- **Exercise requirements**:
Every line with the word "SRERRRKIFNLWSDYFLSLYKDGLITKKELLEKAEELISRVAKSKKEYKRYFKSFEKKLEEVE" in it should be extracted from the data that follows.
((
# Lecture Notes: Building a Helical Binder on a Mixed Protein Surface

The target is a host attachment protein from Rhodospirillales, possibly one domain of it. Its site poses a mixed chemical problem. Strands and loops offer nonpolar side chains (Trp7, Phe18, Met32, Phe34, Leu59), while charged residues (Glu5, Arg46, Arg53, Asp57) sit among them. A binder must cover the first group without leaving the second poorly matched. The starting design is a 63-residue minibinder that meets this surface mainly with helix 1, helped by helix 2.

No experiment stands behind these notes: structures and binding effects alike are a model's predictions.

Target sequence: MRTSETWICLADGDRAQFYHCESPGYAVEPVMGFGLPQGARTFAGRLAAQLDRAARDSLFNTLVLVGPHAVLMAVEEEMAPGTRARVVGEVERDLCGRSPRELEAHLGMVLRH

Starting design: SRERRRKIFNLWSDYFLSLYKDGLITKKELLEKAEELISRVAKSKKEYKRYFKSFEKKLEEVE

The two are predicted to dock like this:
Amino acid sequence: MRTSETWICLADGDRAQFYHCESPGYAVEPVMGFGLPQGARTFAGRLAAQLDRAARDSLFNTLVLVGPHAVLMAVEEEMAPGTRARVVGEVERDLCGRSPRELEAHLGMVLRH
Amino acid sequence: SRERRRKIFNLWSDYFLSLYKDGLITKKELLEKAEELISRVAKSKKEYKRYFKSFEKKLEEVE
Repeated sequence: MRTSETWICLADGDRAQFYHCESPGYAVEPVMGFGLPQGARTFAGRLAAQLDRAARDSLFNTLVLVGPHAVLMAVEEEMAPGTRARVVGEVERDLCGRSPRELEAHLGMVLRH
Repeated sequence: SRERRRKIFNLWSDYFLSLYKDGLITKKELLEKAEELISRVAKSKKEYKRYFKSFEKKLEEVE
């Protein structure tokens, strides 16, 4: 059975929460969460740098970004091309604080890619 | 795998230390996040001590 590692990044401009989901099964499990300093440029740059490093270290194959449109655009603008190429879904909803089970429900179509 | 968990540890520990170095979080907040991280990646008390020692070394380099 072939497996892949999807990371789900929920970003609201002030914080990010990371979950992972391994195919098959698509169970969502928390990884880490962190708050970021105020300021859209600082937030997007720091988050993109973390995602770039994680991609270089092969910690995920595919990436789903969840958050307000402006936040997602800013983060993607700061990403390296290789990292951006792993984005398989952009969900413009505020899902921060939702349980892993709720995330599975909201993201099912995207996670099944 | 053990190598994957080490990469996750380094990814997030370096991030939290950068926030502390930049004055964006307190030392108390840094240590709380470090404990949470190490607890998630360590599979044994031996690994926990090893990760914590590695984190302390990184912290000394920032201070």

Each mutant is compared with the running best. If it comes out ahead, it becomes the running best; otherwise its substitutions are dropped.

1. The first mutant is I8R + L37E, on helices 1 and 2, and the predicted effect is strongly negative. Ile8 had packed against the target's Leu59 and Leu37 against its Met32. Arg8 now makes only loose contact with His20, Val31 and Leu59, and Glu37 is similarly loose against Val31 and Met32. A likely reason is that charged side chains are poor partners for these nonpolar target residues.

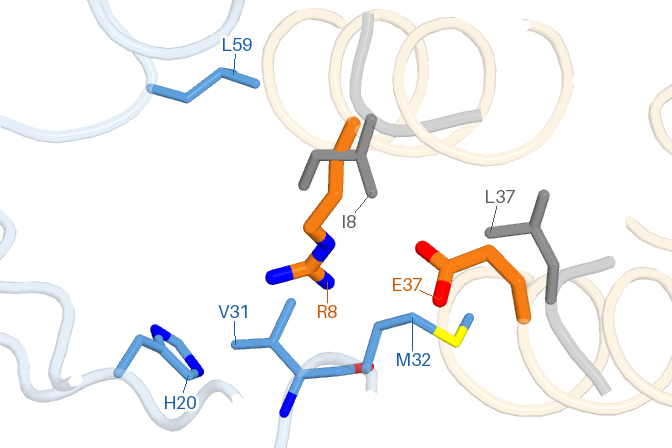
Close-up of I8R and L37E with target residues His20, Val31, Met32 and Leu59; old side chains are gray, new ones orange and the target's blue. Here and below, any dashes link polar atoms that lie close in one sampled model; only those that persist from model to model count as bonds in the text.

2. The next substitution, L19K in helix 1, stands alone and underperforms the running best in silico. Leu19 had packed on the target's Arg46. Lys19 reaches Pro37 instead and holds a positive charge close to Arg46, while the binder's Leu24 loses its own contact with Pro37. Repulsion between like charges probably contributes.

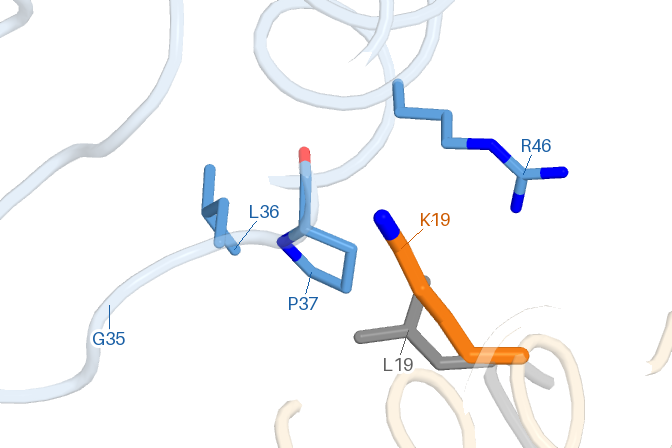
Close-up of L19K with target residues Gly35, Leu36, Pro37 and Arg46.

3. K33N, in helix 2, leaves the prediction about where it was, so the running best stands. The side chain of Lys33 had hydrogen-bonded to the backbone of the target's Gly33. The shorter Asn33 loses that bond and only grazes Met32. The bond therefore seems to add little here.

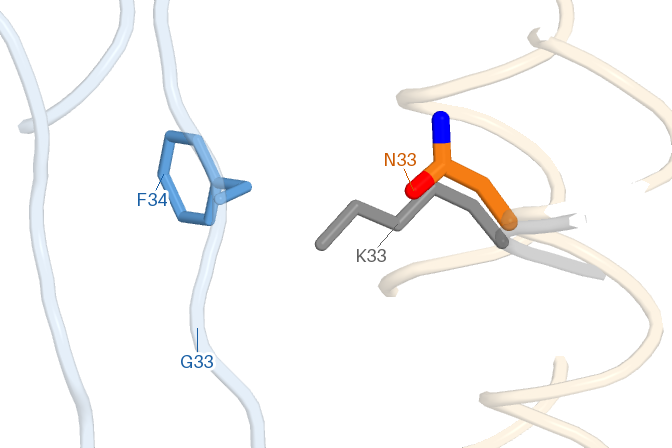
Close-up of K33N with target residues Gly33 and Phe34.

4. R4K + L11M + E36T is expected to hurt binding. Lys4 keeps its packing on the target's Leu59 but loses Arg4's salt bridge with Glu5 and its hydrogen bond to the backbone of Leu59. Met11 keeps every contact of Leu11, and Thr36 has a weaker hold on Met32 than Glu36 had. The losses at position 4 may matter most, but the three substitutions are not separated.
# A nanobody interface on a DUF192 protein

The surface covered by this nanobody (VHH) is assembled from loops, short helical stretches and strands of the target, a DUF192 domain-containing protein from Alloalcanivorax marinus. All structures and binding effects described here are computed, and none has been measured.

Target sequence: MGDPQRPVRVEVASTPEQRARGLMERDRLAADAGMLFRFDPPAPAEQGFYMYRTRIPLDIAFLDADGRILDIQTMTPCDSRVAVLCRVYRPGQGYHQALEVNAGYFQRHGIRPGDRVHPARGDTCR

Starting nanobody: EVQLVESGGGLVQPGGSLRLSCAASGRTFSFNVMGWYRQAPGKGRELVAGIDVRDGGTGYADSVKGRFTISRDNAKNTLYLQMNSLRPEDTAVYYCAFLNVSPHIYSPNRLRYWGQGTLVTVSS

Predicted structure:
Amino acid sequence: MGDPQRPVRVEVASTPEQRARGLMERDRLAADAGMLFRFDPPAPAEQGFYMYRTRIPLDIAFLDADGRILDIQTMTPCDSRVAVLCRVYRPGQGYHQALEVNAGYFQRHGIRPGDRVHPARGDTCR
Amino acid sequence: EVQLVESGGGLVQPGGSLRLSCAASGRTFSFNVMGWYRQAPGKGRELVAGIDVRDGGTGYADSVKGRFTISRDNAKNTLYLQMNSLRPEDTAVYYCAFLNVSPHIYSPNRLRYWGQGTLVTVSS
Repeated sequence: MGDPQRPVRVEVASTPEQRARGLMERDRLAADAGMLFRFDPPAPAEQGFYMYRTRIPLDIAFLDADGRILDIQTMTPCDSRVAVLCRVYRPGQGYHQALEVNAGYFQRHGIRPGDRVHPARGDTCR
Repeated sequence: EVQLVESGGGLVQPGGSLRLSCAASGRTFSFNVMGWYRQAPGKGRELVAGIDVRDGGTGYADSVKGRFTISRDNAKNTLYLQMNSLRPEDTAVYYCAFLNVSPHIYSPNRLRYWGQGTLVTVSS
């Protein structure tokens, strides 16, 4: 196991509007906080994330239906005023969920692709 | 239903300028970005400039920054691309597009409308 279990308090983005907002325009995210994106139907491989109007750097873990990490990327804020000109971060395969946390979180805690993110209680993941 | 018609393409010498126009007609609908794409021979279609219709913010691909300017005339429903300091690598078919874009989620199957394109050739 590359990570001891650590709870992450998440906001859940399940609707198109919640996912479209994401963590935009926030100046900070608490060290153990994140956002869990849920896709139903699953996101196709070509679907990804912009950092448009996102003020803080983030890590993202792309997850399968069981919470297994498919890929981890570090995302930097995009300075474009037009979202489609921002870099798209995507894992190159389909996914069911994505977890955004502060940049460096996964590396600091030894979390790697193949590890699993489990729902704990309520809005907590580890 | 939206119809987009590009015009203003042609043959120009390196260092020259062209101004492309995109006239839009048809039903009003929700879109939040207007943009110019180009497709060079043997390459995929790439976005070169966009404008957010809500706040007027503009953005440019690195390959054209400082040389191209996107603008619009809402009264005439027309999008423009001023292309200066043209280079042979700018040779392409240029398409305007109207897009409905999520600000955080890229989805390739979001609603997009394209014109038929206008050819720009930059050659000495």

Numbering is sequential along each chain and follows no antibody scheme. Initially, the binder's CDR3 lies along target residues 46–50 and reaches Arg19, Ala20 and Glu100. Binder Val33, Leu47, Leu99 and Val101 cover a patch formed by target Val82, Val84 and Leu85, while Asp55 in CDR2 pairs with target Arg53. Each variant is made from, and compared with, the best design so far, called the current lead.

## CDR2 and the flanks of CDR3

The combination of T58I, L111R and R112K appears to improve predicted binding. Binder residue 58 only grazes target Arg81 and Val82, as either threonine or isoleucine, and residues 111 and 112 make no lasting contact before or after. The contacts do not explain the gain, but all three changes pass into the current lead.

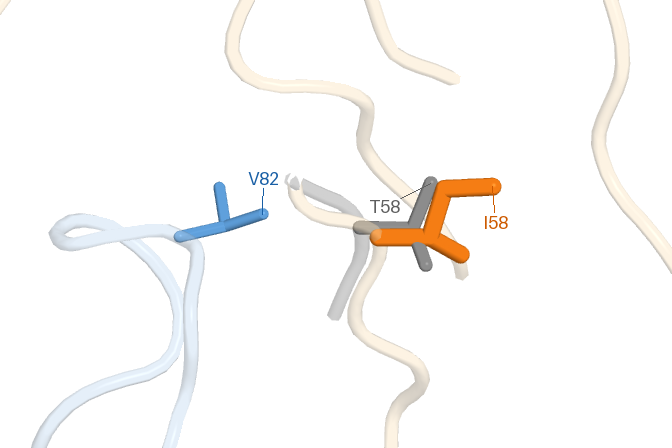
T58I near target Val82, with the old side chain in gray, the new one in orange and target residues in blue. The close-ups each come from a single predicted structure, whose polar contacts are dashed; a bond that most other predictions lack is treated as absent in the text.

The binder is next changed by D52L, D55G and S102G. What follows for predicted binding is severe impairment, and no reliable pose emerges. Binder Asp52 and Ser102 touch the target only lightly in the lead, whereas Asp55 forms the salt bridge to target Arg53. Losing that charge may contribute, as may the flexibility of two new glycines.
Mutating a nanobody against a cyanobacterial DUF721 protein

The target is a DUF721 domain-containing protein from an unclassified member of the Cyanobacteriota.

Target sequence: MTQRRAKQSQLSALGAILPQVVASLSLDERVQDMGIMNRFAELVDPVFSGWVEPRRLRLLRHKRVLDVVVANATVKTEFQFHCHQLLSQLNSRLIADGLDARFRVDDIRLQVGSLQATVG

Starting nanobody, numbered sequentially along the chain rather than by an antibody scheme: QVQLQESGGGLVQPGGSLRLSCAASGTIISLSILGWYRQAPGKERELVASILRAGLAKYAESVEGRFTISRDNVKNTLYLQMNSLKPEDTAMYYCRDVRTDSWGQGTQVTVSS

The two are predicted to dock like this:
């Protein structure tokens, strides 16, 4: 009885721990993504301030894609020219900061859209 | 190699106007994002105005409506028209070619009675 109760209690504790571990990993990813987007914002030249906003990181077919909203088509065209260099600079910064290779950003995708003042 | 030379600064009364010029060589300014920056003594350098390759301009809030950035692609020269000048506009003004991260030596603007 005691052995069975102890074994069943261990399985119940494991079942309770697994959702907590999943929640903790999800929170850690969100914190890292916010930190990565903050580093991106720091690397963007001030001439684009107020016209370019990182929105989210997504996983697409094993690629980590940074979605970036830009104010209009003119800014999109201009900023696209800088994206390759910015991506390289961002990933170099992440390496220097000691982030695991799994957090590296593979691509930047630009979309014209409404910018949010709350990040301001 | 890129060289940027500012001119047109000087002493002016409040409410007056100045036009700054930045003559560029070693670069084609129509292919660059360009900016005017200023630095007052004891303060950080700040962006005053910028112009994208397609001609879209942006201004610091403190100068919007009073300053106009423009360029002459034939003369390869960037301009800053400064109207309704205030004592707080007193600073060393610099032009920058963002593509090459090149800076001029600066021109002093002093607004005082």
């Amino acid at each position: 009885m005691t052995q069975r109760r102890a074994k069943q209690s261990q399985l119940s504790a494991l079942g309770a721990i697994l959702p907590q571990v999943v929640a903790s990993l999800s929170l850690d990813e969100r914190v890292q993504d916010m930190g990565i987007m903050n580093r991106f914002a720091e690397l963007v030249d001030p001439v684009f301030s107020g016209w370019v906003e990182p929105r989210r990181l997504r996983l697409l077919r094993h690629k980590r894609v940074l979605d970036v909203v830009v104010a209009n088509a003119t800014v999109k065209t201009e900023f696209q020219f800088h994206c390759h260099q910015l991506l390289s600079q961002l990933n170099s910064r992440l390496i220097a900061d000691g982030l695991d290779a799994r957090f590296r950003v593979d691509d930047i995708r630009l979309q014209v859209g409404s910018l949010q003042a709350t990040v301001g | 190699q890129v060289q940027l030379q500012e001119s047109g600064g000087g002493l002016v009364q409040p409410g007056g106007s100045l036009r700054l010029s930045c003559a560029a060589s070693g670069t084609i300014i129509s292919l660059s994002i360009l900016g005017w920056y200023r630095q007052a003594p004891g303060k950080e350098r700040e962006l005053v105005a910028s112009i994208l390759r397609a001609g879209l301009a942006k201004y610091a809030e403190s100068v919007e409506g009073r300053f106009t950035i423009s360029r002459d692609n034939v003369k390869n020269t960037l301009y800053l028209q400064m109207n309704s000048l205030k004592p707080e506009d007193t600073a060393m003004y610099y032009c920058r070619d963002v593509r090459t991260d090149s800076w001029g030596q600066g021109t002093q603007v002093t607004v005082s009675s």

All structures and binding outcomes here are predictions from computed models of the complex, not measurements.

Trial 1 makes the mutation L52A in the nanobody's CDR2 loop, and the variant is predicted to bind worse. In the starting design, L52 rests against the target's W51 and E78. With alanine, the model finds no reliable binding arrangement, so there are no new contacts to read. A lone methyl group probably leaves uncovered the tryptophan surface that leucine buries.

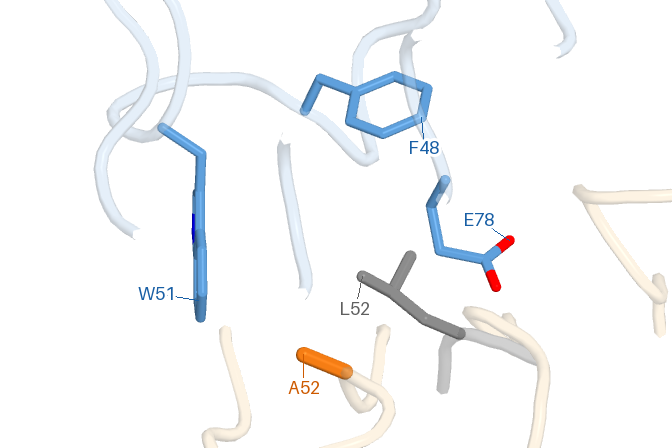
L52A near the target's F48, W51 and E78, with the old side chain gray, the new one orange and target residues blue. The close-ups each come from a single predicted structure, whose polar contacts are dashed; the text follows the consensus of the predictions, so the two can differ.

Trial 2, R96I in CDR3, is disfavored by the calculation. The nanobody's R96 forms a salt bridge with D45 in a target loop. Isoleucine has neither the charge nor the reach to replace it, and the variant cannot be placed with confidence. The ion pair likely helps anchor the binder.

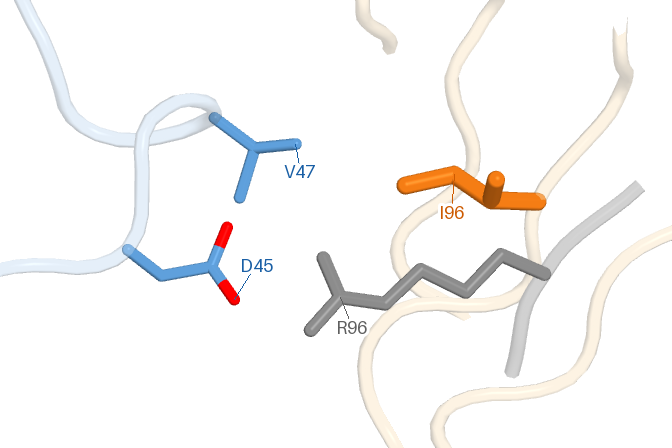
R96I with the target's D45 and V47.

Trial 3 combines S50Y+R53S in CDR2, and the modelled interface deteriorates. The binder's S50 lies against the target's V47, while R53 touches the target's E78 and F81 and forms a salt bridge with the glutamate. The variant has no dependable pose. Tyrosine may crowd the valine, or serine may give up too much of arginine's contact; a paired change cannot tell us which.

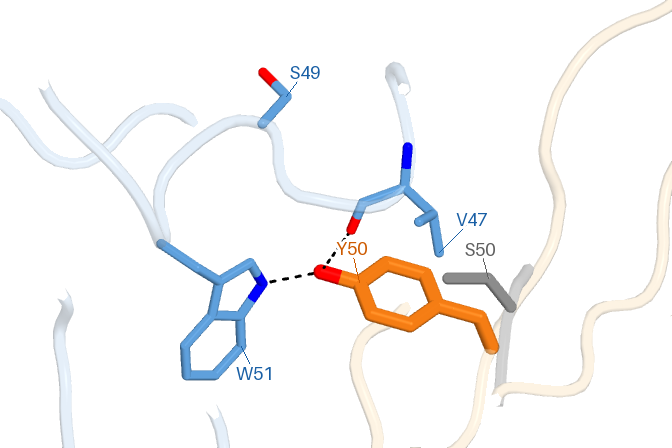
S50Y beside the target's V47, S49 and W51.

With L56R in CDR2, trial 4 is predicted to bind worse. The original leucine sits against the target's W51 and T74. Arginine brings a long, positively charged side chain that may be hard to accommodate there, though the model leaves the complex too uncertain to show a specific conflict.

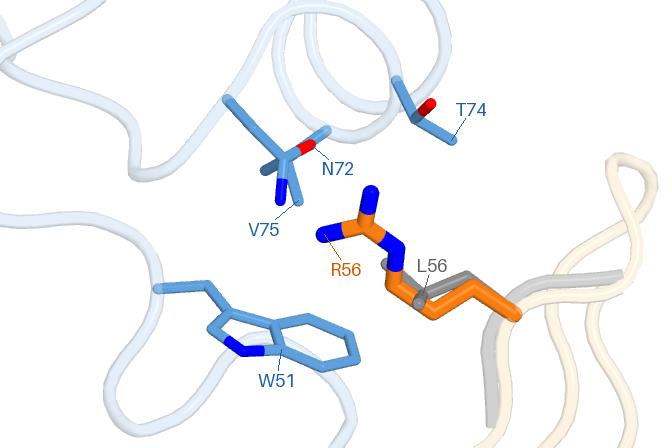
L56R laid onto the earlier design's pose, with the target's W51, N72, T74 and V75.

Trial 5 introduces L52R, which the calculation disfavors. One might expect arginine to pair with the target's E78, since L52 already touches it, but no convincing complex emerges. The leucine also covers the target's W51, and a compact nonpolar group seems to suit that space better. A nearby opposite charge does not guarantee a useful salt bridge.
))
- **Written response**:
Starting design: SRERRRKIFNLWSDYFLSLYKDGLITKKELLEKAEELISRVAKSKKEYKRYFKSFEKKLEEVE
Amino acid sequence: SRERRRKIFNLWSDYFLSLYKDGLITKKELLEKAEELISRVAKSKKEYKRYFKSFEKKLEEVE
Repeated sequence: SRERRRKIFNLWSDYFLSLYKDGLITKKELLEKAEELISRVAKSKKEYKRYFKSFEKKLEEVE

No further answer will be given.